• _WORK TO COMPLETE_
Look for the word "QVQLVQSGAEVKKPGASVKVSCKASGYTLTSYYMHWVRQAPGQGLEWMGRIVVFRGNPKYAPRLQDRVTMTRDTSTSTVYMELSSLRSEDTAVYYCARPGEGHIMYWGQGTTVTVSS" in the material below. Copy each line that has it.

• _EXERCISE DATA_
============
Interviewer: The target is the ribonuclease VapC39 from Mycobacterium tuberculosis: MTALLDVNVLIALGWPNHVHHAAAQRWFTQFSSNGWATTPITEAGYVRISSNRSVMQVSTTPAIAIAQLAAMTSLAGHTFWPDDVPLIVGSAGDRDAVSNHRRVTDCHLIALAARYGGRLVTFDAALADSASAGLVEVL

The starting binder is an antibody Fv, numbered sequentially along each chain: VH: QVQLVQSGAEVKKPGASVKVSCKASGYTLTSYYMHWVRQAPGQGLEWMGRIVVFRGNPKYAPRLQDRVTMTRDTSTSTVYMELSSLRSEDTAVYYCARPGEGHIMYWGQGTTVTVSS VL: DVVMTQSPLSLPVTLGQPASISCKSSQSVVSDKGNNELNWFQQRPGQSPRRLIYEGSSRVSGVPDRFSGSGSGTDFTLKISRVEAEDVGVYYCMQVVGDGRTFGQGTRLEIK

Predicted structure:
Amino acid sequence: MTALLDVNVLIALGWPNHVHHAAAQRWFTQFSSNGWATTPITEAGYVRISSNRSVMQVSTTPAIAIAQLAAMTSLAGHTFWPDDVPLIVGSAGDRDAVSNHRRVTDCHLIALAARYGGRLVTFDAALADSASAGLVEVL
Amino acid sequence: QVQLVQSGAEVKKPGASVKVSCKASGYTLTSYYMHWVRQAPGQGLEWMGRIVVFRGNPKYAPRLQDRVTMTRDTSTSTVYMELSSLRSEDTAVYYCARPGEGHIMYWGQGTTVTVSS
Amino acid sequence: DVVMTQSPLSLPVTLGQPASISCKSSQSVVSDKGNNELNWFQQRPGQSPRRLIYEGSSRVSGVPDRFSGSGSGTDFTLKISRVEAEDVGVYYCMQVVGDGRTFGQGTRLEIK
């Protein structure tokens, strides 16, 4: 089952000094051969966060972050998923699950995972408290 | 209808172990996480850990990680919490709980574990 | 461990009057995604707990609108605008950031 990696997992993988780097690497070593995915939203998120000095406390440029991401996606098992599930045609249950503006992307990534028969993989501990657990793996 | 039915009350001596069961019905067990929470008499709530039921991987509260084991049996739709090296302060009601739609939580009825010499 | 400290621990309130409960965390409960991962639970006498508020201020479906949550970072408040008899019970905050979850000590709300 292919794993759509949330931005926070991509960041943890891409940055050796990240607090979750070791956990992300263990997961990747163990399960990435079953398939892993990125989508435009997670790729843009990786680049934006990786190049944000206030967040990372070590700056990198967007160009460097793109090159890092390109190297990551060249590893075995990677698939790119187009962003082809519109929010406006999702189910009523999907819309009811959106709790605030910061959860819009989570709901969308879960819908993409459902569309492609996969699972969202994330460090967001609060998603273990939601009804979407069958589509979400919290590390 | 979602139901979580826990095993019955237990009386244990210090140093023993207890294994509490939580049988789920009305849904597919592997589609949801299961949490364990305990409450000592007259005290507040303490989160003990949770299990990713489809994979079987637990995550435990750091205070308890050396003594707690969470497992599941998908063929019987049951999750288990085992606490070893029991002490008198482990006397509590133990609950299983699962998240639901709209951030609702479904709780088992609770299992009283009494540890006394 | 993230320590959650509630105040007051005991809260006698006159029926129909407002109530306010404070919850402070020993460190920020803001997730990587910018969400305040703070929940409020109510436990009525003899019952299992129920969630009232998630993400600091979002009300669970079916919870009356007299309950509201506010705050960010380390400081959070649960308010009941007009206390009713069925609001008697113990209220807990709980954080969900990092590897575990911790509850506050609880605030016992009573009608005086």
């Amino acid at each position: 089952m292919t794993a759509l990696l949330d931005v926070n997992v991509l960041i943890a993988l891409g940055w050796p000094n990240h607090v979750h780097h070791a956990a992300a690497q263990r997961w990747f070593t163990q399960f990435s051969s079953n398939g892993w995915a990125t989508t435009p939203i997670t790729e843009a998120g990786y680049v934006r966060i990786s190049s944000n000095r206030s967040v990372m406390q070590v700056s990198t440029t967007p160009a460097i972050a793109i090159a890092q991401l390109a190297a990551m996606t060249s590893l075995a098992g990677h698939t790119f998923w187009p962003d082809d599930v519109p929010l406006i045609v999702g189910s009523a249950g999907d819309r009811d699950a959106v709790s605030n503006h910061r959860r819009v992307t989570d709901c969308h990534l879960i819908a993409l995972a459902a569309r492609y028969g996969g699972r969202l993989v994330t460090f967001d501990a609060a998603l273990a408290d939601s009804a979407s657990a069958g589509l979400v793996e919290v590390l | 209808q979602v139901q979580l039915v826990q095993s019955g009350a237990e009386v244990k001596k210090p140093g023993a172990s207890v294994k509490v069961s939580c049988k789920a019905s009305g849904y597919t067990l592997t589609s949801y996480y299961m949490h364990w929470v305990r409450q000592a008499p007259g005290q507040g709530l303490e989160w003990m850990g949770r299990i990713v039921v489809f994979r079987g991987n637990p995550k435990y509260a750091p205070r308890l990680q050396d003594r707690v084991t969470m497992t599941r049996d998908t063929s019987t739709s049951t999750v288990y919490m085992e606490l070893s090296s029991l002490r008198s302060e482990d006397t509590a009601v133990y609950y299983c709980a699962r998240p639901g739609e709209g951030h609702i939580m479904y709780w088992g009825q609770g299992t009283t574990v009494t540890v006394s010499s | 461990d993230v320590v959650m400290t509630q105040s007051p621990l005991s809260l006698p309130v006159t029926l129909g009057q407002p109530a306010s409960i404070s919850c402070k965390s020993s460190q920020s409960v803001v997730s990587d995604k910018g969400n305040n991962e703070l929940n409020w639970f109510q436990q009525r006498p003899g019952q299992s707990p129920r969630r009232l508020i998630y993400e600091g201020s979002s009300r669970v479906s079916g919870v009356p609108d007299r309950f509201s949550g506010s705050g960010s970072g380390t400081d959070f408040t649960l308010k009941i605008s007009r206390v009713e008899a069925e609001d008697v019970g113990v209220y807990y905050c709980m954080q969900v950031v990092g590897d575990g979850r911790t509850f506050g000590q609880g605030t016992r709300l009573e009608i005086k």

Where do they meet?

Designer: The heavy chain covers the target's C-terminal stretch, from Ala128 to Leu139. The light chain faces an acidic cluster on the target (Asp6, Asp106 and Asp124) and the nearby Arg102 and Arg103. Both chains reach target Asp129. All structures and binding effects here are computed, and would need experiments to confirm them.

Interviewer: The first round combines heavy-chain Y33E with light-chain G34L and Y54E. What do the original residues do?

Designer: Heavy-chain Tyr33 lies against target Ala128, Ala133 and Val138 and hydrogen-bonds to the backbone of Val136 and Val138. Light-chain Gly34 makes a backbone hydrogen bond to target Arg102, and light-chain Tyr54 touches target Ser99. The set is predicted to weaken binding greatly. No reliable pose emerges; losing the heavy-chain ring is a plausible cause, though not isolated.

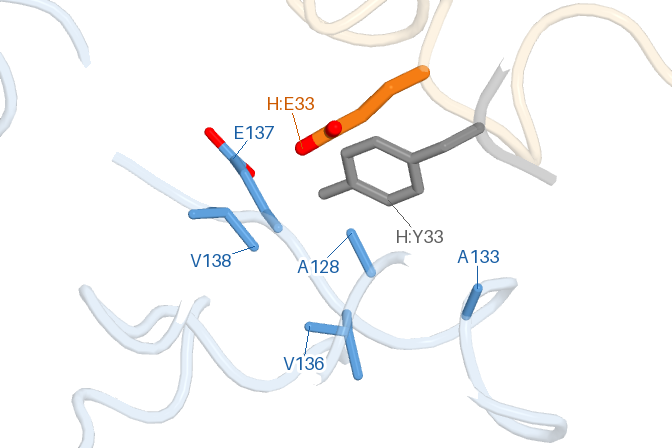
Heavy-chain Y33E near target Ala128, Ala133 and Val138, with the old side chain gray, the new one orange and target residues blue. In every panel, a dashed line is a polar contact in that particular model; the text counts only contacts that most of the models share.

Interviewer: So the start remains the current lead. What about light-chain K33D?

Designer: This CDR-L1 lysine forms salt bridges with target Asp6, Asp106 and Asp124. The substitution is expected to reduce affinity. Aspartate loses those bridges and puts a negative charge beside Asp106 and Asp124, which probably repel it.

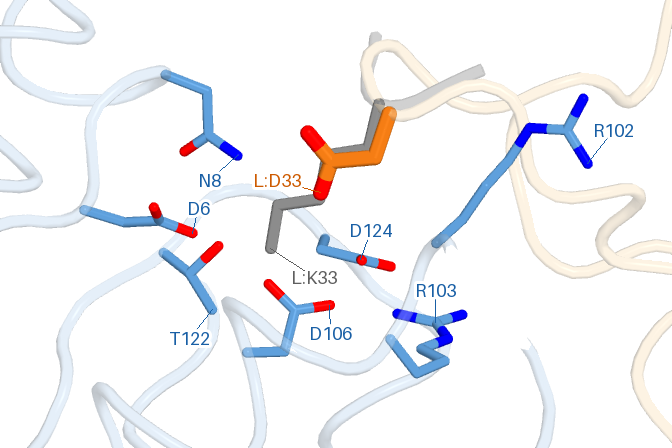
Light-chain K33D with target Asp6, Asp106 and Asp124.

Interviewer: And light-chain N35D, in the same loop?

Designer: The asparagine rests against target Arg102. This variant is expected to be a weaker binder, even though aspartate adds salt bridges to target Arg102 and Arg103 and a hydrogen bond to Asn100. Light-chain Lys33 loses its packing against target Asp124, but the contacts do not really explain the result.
============
• _SOLUTION BELOW_
The starting binder is an antibody Fv, numbered sequentially along each chain: VH: QVQLVQSGAEVKKPGASVKVSCKASGYTLTSYYMHWVRQAPGQGLEWMGRIVVFRGNPKYAPRLQDRVTMTRDTSTSTVYMELSSLRSEDTAVYYCARPGEGHIMYWGQGTTVTVSS VL: DVVMTQSPLSLPVTLGQPASISCKSSQSVVSDKGNNELNWFQQRPGQSPRRLIYEGSSRVSGVPDRFSGSGSGTDFTLKISRVEAEDVGVYYCMQVVGDGRTFGQGTRLEIK
Amino acid sequence: QVQLVQSGAEVKKPGASVKVSCKASGYTLTSYYMHWVRQAPGQGLEWMGRIVVFRGNPKYAPRLQDRVTMTRDTSTSTVYMELSSLRSEDTAVYYCARPGEGHIMYWGQGTTVTVSS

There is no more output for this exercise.